Thus, the notches 112 can have any shape that allows them to
operate as intended. In particular, the shape and configuration of
the notches 112 can be altered depending upon the characteristics
desired for the drill bit 100 or the characteristics of the
formation to be drilled. For example, the FIG. 2 illustrates that
the notches can have a rectangular shape when viewed from cutting
face 109. In alternative implementation, however, the notches can
have square, triangular, circular, trapezoidal, polygonal,
elliptical shape or any combination thereof.
Furthermore, the notches 112 may have any width or length that
allows them to operate as intended.

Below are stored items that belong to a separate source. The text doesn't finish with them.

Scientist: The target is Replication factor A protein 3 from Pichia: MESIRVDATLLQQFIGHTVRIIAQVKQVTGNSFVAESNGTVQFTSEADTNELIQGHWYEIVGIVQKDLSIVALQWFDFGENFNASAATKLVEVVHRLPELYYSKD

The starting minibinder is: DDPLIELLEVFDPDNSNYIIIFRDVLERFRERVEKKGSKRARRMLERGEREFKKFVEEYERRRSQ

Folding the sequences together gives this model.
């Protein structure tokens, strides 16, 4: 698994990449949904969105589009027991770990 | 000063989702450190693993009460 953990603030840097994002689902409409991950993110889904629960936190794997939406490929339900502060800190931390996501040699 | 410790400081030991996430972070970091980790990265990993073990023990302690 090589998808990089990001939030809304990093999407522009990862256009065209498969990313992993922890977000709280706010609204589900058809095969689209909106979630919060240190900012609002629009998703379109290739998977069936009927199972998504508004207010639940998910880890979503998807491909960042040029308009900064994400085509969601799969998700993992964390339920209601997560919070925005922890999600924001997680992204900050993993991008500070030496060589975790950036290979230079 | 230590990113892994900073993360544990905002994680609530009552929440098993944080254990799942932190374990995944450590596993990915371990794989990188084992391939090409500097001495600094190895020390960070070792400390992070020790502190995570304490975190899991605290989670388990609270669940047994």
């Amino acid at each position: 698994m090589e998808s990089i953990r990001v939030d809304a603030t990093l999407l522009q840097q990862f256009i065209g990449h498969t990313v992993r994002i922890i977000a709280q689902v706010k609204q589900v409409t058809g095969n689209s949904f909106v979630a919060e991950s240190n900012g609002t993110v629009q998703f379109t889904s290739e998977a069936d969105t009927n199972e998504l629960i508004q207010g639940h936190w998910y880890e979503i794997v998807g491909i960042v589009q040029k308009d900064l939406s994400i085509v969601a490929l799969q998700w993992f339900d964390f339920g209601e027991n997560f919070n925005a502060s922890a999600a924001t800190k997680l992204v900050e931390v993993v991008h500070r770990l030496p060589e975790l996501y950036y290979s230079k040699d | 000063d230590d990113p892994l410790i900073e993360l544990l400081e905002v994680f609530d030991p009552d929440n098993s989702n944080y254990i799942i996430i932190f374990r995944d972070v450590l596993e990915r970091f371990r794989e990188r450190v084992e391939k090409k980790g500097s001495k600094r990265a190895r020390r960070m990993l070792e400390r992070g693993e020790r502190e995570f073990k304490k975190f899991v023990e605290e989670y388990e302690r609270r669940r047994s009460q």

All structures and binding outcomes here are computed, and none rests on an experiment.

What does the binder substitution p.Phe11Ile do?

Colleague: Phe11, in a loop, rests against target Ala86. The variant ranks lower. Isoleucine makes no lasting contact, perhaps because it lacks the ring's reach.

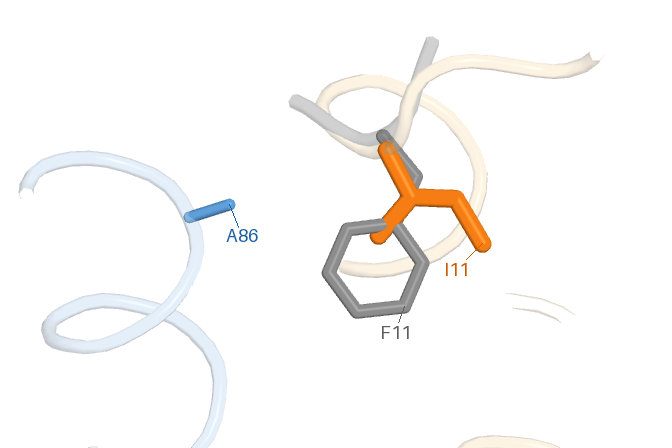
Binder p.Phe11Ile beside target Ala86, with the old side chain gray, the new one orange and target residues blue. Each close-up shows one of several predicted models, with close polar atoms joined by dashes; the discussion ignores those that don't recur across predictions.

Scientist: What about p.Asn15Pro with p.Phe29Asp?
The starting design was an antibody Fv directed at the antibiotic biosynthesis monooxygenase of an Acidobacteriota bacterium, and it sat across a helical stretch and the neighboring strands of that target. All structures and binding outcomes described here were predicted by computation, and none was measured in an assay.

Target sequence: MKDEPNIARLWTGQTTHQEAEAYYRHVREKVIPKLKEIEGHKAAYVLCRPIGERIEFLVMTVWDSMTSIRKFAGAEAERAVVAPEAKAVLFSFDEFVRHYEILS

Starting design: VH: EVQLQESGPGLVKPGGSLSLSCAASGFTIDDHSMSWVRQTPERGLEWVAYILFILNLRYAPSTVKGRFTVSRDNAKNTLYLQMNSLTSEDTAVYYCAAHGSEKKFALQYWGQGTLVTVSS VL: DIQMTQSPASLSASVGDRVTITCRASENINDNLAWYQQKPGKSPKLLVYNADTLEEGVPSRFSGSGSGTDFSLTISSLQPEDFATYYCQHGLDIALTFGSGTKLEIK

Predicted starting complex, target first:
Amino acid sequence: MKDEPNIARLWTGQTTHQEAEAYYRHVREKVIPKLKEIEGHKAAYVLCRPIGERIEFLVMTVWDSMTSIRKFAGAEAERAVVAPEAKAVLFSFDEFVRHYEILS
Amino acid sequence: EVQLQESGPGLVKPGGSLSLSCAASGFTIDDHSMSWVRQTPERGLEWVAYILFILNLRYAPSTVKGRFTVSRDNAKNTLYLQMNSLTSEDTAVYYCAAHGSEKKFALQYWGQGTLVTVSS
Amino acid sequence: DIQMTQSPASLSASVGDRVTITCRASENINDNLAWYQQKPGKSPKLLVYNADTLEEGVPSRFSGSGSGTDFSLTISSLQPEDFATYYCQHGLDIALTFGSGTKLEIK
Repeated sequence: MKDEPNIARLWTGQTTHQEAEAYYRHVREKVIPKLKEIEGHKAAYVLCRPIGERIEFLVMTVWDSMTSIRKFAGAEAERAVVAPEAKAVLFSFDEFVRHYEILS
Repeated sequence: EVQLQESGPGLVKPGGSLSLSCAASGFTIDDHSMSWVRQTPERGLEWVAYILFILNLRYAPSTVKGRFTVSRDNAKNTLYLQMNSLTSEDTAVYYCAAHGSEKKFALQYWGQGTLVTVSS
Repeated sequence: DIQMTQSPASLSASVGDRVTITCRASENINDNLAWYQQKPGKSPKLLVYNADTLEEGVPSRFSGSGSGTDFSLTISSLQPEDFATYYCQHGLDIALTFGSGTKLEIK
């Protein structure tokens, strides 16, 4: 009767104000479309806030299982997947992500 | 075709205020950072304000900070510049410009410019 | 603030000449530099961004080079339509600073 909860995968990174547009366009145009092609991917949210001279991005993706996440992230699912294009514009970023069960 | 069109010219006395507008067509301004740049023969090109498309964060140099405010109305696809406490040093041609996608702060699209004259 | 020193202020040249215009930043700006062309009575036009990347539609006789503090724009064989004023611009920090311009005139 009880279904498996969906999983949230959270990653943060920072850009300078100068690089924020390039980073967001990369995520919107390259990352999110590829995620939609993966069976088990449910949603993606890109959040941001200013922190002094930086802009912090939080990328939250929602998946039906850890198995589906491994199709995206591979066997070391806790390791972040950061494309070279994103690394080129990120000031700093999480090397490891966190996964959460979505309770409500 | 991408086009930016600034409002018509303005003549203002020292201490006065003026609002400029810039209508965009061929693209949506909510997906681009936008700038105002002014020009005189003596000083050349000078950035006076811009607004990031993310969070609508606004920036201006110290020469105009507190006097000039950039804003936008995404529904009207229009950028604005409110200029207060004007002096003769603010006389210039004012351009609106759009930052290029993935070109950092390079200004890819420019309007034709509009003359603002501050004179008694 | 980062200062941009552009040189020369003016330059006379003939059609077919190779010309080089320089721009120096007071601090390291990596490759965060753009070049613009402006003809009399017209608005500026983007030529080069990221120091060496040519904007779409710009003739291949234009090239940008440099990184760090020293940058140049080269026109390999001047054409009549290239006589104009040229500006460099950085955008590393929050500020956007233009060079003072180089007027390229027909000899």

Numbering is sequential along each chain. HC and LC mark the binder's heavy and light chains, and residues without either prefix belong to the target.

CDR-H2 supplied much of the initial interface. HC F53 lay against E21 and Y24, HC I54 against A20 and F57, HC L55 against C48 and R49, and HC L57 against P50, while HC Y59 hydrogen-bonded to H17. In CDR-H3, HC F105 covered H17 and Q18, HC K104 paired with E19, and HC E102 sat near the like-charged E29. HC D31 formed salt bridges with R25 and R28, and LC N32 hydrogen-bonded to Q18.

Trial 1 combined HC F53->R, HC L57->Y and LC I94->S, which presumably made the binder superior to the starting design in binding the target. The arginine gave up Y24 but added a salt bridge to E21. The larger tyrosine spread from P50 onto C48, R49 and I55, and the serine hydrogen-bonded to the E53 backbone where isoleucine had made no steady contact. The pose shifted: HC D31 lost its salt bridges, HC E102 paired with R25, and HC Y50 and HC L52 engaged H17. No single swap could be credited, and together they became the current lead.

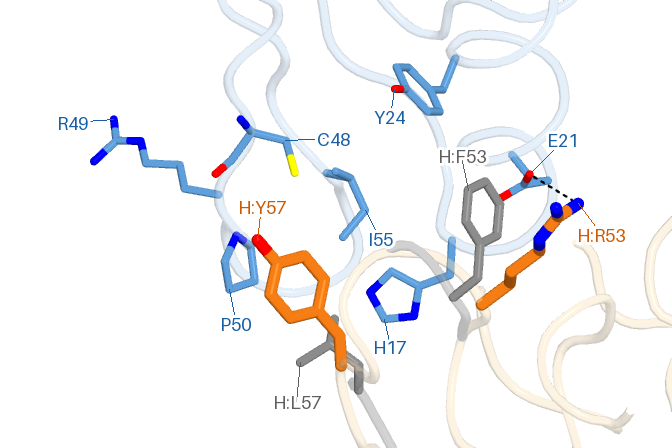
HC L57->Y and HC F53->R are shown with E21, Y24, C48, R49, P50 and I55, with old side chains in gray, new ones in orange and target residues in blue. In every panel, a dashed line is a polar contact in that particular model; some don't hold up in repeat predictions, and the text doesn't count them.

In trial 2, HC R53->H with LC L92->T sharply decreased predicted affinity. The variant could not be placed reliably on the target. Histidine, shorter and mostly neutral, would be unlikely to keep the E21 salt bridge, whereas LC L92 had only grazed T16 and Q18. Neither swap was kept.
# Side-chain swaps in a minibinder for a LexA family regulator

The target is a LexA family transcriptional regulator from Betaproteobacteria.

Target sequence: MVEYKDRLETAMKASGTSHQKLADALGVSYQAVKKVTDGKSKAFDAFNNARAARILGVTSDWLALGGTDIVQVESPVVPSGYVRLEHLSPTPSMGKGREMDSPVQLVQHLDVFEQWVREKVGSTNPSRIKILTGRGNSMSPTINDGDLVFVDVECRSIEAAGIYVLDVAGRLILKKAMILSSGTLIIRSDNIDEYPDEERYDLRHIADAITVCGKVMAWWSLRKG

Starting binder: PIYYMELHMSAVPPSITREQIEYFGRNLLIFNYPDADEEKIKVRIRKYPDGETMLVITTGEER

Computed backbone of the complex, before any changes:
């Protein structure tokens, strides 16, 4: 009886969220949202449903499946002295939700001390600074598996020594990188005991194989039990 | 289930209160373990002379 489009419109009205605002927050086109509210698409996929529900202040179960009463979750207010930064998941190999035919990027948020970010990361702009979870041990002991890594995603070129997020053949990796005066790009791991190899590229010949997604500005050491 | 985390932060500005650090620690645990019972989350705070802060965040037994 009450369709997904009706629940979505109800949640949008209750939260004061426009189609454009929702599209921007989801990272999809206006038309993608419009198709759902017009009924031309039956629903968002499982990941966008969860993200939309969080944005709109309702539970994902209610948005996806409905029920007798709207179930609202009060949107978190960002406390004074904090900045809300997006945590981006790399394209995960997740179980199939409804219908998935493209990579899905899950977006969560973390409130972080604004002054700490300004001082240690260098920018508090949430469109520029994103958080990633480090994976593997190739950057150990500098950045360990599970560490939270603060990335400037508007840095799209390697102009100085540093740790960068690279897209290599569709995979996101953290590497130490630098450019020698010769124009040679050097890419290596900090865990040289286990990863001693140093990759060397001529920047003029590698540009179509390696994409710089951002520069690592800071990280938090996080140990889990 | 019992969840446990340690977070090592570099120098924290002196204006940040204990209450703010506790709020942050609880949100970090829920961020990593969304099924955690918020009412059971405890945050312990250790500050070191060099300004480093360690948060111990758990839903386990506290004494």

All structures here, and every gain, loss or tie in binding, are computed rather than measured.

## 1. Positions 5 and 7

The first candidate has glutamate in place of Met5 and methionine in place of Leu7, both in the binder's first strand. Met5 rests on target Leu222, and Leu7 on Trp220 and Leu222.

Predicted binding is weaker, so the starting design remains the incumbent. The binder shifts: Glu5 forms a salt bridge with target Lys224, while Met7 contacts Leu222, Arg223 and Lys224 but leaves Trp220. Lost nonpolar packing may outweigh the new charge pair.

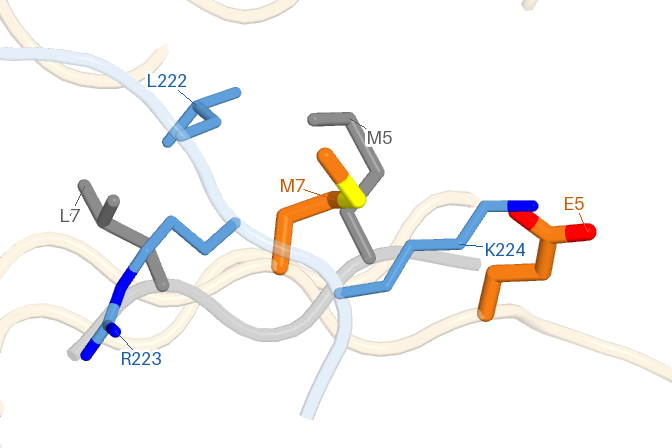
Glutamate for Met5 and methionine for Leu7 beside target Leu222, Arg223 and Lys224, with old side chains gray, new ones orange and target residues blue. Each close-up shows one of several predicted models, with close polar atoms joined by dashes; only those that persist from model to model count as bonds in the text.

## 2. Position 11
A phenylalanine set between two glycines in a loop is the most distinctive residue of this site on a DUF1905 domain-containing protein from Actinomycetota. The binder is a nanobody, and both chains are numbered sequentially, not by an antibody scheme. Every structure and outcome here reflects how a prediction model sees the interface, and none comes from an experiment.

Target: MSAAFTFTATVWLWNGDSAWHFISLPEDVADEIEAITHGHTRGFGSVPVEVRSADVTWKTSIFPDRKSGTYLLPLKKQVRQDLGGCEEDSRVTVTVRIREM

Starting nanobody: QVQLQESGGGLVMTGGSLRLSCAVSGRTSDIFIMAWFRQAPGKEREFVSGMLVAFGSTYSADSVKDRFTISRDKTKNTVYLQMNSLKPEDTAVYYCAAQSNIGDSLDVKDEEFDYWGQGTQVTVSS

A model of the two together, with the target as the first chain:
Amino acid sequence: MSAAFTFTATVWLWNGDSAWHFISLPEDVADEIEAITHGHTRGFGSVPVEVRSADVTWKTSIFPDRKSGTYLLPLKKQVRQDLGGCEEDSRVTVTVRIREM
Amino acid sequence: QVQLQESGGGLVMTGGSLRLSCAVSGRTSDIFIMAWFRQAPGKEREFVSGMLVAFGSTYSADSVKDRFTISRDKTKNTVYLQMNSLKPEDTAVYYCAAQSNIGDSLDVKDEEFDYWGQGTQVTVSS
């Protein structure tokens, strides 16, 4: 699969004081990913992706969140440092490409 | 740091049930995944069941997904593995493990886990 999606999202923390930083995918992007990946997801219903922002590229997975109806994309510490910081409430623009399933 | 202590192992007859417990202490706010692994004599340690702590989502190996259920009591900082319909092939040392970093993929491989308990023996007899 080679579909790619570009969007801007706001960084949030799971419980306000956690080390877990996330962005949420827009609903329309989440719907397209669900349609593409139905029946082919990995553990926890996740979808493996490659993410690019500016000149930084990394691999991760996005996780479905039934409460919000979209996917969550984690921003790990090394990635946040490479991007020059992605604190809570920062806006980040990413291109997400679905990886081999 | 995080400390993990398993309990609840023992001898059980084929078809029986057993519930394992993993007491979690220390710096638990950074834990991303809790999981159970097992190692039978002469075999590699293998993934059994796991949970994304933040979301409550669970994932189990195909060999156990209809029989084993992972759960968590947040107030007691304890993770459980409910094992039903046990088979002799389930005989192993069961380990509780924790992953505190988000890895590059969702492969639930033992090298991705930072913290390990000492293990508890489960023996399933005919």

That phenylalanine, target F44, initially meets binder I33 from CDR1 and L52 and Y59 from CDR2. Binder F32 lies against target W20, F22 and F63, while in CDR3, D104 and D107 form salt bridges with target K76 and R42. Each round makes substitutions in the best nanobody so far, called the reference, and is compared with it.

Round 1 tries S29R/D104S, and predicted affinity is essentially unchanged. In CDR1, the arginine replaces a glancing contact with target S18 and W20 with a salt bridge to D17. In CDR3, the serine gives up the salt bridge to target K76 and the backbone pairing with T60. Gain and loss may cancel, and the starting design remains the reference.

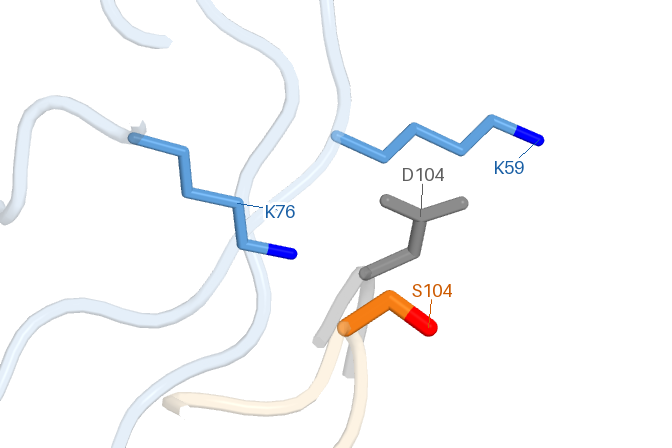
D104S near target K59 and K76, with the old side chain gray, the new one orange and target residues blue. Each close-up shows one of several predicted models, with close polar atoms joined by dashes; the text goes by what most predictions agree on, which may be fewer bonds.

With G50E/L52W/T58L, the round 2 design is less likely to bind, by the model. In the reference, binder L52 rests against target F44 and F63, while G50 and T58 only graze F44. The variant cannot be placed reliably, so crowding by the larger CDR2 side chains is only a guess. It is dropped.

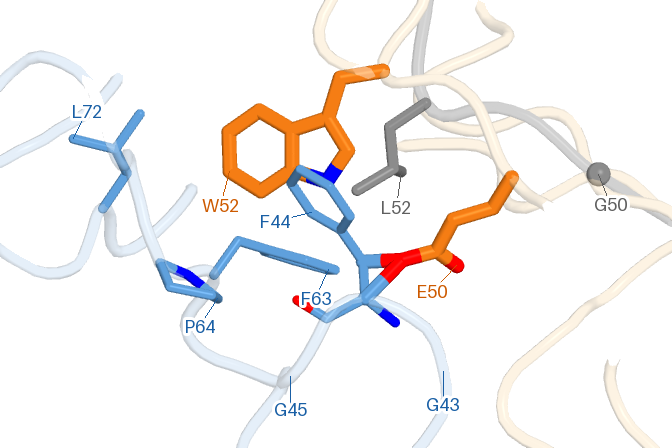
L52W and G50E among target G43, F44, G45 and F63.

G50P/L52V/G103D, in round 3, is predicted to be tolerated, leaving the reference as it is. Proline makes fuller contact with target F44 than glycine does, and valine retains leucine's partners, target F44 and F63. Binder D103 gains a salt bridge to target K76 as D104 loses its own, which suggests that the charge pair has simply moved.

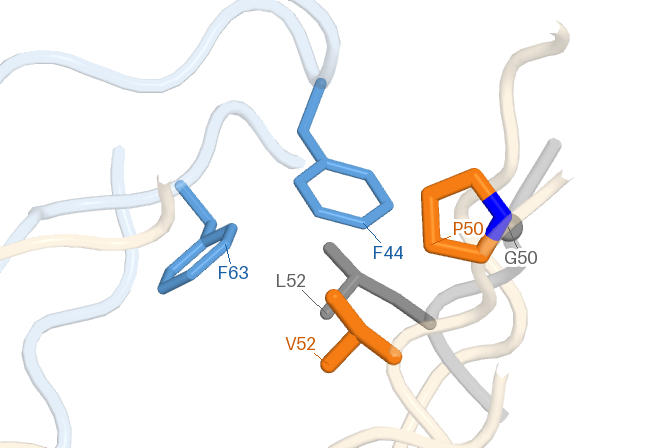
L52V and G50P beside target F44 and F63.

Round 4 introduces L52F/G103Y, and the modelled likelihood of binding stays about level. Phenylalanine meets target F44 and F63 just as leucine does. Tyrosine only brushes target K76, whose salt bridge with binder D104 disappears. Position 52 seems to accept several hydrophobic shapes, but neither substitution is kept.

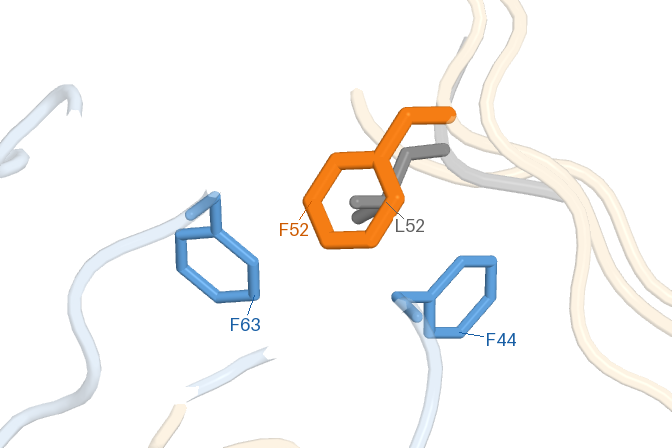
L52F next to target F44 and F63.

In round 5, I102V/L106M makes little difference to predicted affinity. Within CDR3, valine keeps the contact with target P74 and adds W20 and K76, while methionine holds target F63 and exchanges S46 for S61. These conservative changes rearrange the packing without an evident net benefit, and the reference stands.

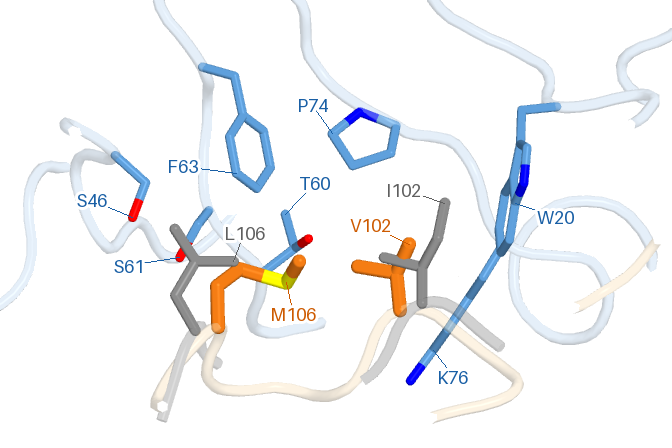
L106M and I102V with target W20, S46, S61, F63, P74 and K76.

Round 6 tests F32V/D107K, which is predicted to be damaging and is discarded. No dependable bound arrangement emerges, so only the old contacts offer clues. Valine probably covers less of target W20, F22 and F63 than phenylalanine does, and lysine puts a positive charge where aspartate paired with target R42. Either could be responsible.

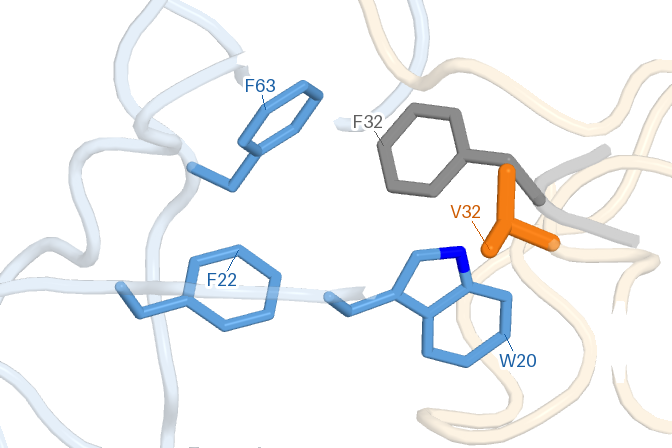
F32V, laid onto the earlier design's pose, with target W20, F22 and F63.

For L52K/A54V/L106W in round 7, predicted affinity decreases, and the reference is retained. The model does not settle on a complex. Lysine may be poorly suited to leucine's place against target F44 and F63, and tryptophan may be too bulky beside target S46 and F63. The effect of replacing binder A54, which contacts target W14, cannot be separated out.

For example, FIG. 2 illustrates
that the notches 112 can have a length (i.e., distance from the
inside surface 107 to the outside surface 108) that is greater than
their width (i.e., distance between opposing side surfaces 112a and
112b). In alternative implementations of the present invention,
however, the notches 112 can have a width greater than their
length, or a width that is approximately equal to their length.
In addition, the individual notches 112 in the crown 104 can be
configured uniformly with the same size and shape, or alternatively
with different sizes and shapes. For example, FIGS. 1-3 illustrate
all of the notches 112 in the crown 104 have the same size and
configuration. In additional implementation, however, the various
notches 112 of the crown 104 can include different sizes and
configurations. For example, in some implementations the drill bit
100 can include two different sizes of notches 112 that alternate
around the circumference of the crown 104.
As mentioned previously, the waterways (i.e., notches 112) can be
axially tapered. In particular, as shown by FIG. 3, the top surface
112c of each notch 112 can taper from the inner surface 107 to the
outer surface 108 in a direction generally from the cutting face
109 toward the shank 102. In other words, the height or
longitudinal dimension of each notch 112 can increase as the notch
112 extends from the inner surface 107 to the outer surface 108 of
the crown 104. Thus, as shown by FIG. 3, in some implementations
the longitudinal dimension 124 of each notch 112 at the outer
surface 108 can be greater than the longitudinal dimension 120 of
each notch 112 at the inner surface 107. In other words, each notch
112 can extend into the cutting face 109 a first distance 120 at
the inner surface 107 and extend into the cutting face 109 a second
distance 124 at the outer surface 120, where the second distance
124 is greater than the first distance 120.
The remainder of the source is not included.